Later, he jok­ingly told the gath­er­ing that the rea­son the event was ad­ver­tised for men only was be­cause “if we let the women in here, they wouldn’t let us eat this stuff.”

Con­sid­er­able or­ga­niz­ing went into plan­ning the kosher feast. Me­chanic said 82 pounds of brisket was or­dered from Hamil­ton Kosher in Hamil­ton.

“They gave us all the in­struc­tions. Ev­ery sin­gle thing we had to do the guys in Hamil­ton walked us through it,” Me­chanic said. He also se­cured 20 “beau­ti­ful rye breads” from The Bake Sta­tion in South­field, Mich., a kosher bak­ery across the river in sub­ur­ban Detroit.

Cole slaw, pick­les, and desserts – in­clud­ing seven-layer cake and kichel –rounded out the meal.

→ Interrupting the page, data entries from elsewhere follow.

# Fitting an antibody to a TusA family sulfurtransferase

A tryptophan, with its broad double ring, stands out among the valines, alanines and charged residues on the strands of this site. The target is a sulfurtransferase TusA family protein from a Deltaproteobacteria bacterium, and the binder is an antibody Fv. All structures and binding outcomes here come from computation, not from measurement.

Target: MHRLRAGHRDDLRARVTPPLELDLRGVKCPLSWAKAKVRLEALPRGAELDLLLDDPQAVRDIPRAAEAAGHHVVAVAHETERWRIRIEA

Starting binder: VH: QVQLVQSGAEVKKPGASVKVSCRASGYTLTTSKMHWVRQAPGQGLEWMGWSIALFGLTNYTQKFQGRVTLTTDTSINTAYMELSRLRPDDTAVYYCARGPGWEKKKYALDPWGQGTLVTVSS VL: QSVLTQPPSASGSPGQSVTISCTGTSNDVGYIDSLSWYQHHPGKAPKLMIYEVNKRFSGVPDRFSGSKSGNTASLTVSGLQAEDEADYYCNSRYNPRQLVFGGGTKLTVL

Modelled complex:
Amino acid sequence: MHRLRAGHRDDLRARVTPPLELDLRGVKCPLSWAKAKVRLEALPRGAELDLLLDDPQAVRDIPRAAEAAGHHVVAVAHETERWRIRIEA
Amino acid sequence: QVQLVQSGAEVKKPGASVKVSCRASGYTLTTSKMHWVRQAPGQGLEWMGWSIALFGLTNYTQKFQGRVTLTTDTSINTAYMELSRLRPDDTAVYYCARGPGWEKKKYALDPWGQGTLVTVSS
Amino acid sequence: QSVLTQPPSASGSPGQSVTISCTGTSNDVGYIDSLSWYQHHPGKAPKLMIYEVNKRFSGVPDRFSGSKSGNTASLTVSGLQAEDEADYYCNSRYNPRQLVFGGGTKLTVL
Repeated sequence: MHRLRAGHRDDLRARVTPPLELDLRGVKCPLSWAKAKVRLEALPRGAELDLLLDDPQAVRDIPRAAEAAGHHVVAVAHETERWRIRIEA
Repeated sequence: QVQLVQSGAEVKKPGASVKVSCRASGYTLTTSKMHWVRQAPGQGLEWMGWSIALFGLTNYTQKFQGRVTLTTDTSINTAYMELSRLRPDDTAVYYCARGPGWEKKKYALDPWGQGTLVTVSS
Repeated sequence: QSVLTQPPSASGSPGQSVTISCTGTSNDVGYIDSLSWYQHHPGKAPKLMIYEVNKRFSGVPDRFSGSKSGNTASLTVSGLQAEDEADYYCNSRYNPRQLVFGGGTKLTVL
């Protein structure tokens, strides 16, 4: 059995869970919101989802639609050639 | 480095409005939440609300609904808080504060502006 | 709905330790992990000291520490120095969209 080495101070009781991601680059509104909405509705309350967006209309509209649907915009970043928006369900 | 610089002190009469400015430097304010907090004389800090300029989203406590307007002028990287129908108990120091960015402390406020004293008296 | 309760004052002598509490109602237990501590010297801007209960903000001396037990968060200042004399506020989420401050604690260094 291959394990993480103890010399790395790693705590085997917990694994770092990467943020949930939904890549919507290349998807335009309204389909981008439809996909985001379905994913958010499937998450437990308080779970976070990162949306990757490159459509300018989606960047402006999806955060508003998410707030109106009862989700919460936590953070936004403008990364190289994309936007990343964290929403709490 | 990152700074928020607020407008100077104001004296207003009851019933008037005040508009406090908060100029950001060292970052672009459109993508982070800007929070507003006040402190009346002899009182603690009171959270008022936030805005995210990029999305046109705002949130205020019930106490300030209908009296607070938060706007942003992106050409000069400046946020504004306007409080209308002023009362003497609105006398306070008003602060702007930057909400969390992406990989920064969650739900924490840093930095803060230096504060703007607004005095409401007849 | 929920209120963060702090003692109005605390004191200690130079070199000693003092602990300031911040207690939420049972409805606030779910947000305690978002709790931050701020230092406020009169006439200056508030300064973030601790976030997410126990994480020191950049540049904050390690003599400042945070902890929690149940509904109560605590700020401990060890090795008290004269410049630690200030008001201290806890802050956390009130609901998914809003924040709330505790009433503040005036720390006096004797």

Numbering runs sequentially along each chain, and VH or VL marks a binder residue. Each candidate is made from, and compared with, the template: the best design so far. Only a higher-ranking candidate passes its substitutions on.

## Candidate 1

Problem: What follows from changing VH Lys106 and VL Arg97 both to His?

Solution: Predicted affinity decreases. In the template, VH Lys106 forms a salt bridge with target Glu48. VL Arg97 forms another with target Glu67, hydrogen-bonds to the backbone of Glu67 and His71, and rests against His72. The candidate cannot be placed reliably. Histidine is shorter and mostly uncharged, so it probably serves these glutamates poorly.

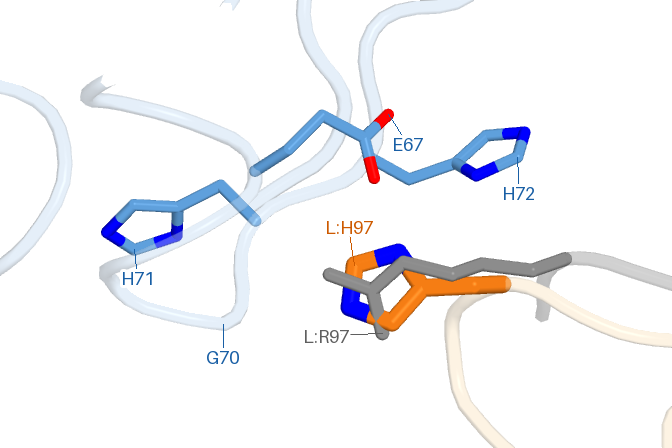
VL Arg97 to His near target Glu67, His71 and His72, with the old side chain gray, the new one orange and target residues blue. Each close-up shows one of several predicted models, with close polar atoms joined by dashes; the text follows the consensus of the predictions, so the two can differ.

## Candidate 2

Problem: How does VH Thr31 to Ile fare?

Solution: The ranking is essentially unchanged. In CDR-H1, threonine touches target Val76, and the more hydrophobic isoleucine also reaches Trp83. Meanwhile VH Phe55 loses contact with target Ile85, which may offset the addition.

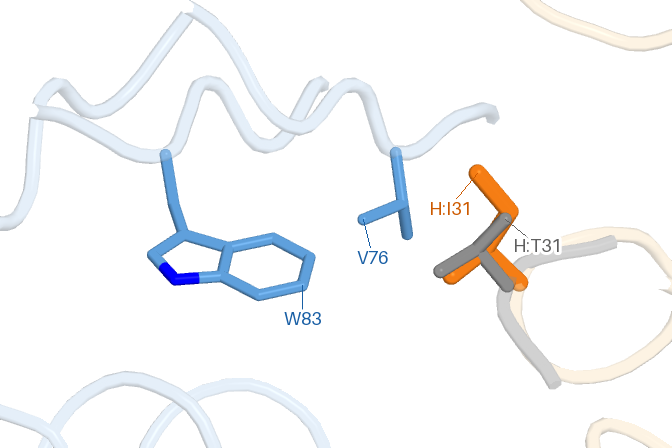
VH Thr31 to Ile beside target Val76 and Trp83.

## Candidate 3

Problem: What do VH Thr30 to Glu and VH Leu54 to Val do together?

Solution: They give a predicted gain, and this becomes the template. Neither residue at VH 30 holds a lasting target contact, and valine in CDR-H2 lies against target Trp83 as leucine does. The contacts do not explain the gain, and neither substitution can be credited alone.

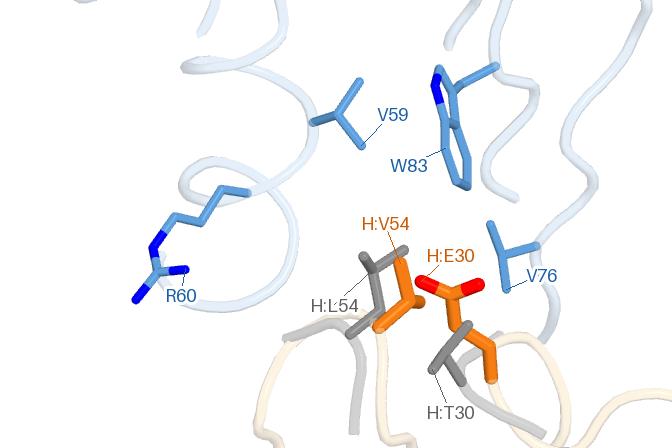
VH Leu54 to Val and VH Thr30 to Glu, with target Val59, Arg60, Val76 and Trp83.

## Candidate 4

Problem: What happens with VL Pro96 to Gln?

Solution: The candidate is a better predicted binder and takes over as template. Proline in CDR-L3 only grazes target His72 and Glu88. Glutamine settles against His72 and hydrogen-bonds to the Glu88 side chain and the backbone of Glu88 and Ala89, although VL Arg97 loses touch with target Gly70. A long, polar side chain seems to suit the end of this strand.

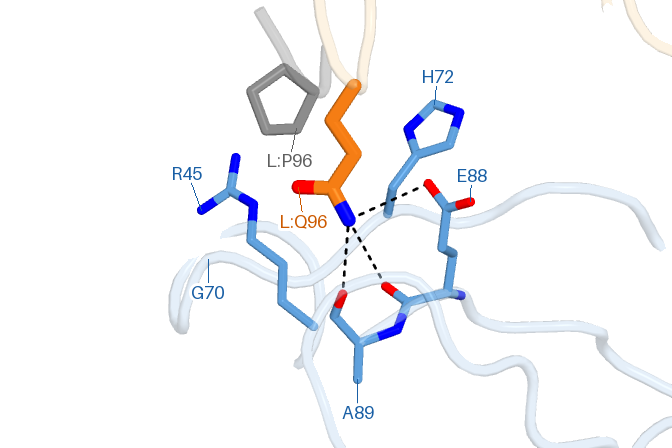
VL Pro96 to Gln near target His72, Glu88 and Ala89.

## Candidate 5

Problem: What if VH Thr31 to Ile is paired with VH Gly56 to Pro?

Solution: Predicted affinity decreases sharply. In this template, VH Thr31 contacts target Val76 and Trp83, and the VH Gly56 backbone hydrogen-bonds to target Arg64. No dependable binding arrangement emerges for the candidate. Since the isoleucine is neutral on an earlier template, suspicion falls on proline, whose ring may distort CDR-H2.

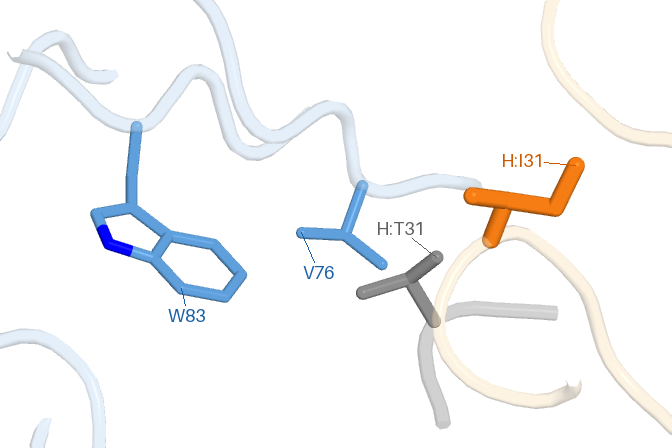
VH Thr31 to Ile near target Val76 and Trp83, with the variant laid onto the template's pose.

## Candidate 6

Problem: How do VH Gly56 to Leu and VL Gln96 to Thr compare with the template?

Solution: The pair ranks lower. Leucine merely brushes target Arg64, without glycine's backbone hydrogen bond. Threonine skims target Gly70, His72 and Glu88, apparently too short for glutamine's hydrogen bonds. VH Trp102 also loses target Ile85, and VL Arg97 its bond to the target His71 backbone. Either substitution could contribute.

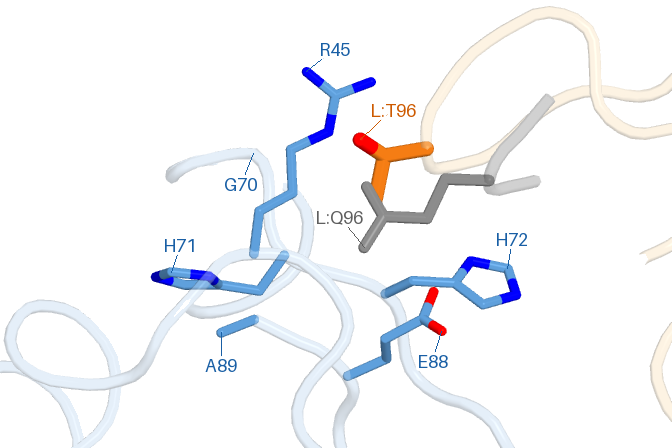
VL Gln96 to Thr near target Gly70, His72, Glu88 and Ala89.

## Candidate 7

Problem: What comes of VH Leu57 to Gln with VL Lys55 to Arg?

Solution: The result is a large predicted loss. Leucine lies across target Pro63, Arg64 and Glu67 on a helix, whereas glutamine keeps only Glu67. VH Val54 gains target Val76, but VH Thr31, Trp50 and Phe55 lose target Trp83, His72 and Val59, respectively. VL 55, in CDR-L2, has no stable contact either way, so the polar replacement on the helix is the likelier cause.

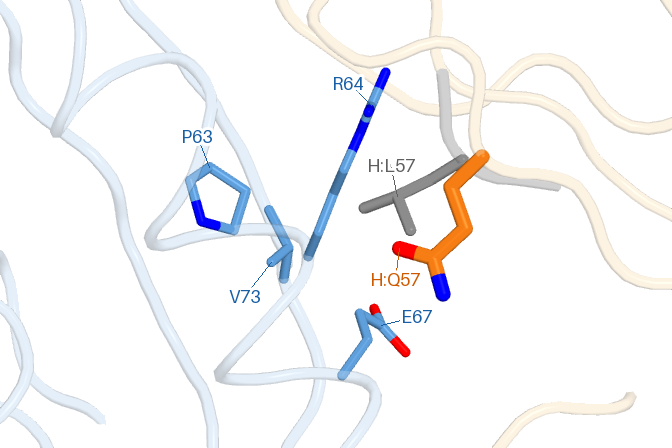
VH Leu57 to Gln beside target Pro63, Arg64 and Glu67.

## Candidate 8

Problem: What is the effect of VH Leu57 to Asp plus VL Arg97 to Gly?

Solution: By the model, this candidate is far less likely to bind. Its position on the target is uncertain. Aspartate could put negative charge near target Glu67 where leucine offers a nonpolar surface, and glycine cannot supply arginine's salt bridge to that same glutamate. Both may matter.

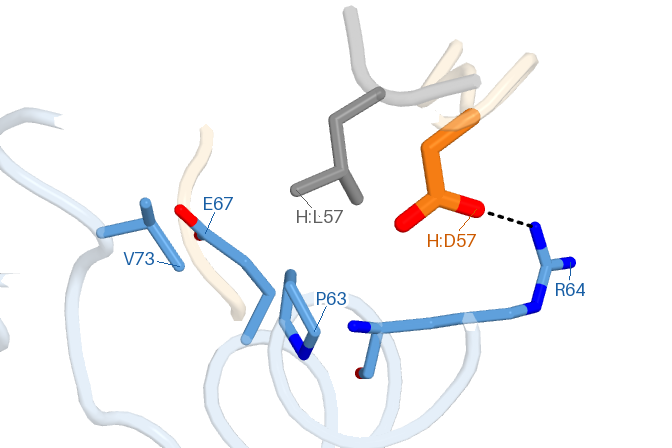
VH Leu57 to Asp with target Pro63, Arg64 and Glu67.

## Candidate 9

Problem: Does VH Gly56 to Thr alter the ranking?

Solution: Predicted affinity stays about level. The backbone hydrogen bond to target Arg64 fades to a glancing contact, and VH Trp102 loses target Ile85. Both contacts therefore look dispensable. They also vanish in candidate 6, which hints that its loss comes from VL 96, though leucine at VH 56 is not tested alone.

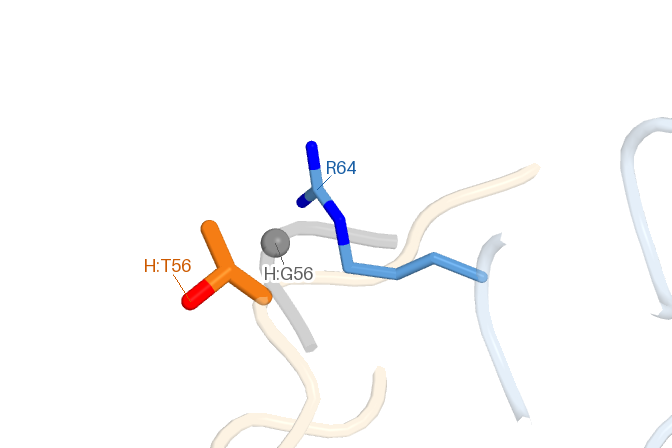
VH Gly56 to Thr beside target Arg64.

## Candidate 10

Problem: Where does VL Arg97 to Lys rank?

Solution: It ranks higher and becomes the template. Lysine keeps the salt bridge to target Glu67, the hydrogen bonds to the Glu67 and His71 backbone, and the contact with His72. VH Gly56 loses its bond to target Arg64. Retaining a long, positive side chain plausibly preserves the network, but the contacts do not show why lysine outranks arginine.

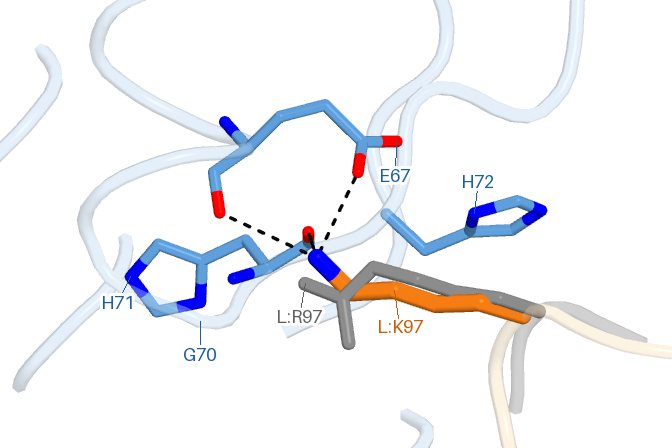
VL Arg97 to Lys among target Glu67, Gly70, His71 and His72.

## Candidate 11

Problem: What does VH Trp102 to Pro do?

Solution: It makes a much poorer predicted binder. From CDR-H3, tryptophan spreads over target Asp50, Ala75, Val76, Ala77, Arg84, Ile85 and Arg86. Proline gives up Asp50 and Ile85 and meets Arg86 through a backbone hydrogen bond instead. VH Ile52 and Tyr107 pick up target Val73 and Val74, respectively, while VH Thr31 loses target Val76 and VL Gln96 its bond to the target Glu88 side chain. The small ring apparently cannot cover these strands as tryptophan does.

A slicer was set up in the shul’s kitchen, and well-known city lawyer Sam Moss­man, the “maven,” did the hon­ours of cut­ting the meat, ar­riv­ing a few hours ahead of time on the mid-week morn­ing.

Moss­man is the son of Dave Moss­man, who ran Wind­sor’s iconic Moss­man’s Del­i­catessen, which op­er­ated be­tween 1948 and 1979. He was wear­ing a Moss­man’s Del­i­catessen T-shirt, as were other vol­un­teer staff, which were spe­cially made for the lunch.

“It was an in­te­gral part of our fam­ily,” Moss­man said of the deli. “We even had our own dill pickle fac­tory in our garage.”

In fact, some­one re­cently gave Sam the deli’s orig­i­nal slicer, dat­ing to the 1930s.

“It’s all seized up, miss­ing parts, com­pletely use­less, but I couldn’t not have it,” he said.

He joked that he was con­sid­ered part of the city’s “deli roy­alty.”

Moss­man also said he, like many oth­ers at­tend­ing, hadn’t been in the syn­a­gogue, where he went to He­brew school, in “many, many” years.

“And it’s a won­der­ful thing to bring the com­mu­nity back to­gether,” he said. “Be­cause, you know, we live our sep­a­rate lives. And the more sec­u­lar we be­come, even the High Hol­i­days don’t nec­es­sar­ily bring ev­ery­one to­gether any­more.”


The Wind­sor Man’s Lunch kitchen crew sport­ing famed Moss­man’s Del­i­catessen T-shirts, from left, Sam Moss­man, Mark Abra­ham, Bill Me­chanic and Steve Meretsky.